EXERCISE INSTRUCTIONS
Retype exactly every line from the one that includes "## Design 4: positions 36 and 61" through the final line of the listing, both ends kept, and omit the pictures.

EXCERPTED RECORDS
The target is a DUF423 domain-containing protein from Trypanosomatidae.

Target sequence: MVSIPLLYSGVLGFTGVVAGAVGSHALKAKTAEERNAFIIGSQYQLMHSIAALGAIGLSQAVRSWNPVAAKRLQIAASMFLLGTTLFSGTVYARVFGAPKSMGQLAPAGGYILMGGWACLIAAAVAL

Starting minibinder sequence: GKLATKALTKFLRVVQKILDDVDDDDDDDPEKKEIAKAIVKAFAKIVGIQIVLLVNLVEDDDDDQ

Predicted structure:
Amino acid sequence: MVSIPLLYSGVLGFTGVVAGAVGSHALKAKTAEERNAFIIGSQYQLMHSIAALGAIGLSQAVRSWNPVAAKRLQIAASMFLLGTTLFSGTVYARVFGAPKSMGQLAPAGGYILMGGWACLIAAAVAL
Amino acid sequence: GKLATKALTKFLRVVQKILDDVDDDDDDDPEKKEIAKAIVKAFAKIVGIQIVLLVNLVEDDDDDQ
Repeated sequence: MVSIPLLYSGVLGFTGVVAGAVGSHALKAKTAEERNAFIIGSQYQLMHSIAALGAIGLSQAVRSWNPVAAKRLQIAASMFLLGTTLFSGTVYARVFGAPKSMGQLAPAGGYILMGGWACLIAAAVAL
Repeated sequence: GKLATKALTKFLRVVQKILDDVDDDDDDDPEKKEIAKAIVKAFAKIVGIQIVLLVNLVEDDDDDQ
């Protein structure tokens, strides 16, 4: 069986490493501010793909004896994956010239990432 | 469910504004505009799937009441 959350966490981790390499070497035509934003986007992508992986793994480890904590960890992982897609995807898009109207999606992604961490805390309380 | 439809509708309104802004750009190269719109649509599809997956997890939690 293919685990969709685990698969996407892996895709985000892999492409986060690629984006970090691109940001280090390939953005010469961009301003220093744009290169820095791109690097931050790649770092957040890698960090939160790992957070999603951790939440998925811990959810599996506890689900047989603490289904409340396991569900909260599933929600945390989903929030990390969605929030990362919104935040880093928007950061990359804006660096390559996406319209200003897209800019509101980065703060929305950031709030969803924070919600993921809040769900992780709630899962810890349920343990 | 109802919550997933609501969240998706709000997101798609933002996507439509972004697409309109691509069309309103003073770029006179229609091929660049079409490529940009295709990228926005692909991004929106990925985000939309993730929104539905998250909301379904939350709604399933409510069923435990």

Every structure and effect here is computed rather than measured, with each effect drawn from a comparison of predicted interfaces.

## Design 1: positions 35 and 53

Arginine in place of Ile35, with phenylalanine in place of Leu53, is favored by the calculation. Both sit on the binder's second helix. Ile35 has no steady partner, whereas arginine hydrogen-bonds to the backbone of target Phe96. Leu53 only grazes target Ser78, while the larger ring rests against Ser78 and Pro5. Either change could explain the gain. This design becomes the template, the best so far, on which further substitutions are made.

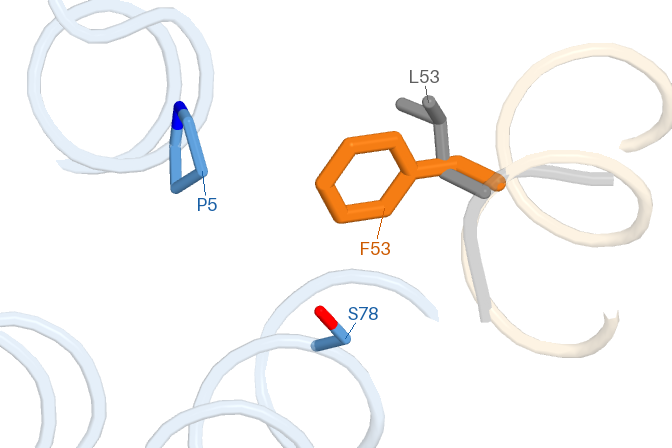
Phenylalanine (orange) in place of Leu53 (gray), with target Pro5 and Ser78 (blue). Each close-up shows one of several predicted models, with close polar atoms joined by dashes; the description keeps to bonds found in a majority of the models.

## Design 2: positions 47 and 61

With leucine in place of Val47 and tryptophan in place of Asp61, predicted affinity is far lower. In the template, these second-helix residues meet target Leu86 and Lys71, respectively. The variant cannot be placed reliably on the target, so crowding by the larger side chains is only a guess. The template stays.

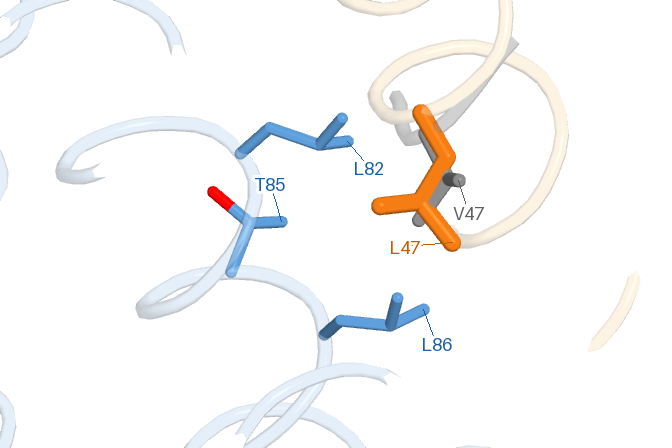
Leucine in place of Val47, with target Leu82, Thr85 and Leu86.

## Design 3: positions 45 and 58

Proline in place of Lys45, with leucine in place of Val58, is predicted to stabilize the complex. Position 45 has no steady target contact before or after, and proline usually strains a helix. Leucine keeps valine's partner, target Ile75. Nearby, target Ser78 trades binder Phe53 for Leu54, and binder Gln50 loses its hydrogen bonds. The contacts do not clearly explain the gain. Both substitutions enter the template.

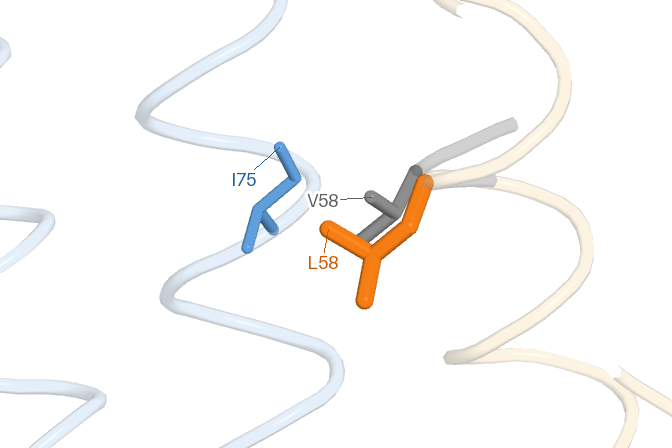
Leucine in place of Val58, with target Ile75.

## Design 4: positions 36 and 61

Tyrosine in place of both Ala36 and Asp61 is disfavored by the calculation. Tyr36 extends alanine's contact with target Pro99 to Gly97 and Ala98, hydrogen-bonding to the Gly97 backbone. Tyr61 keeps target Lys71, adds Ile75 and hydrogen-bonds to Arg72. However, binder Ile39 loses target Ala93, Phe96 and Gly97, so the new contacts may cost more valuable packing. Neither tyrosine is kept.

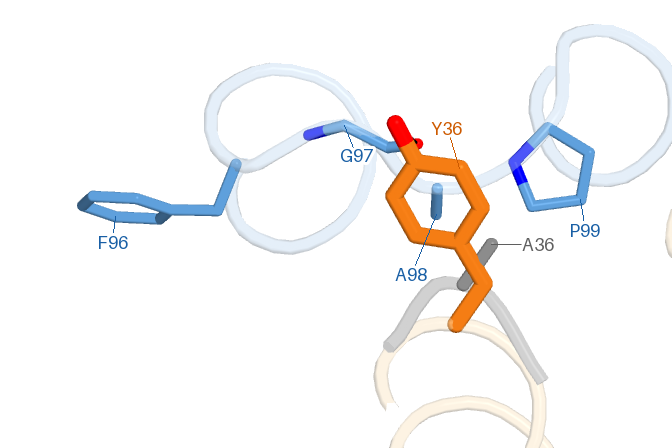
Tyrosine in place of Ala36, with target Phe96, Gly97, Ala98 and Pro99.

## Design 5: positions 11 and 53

RESPONSE AREA
## Design 4: positions 36 and 61

Tyrosine in place of both Ala36 and Asp61 is disfavored by the calculation. Tyr36 extends alanine's contact with target Pro99 to Gly97 and Ala98, hydrogen-bonding to the Gly97 backbone. Tyr61 keeps target Lys71, adds Ile75 and hydrogen-bonds to Arg72. However, binder Ile39 loses target Ala93, Phe96 and Gly97, so the new contacts may cost more valuable packing. Neither tyrosine is kept.

Tyrosine in place of Ala36, with target Phe96, Gly97, Ala98 and Pro99.

## Design 5: positions 11 and 53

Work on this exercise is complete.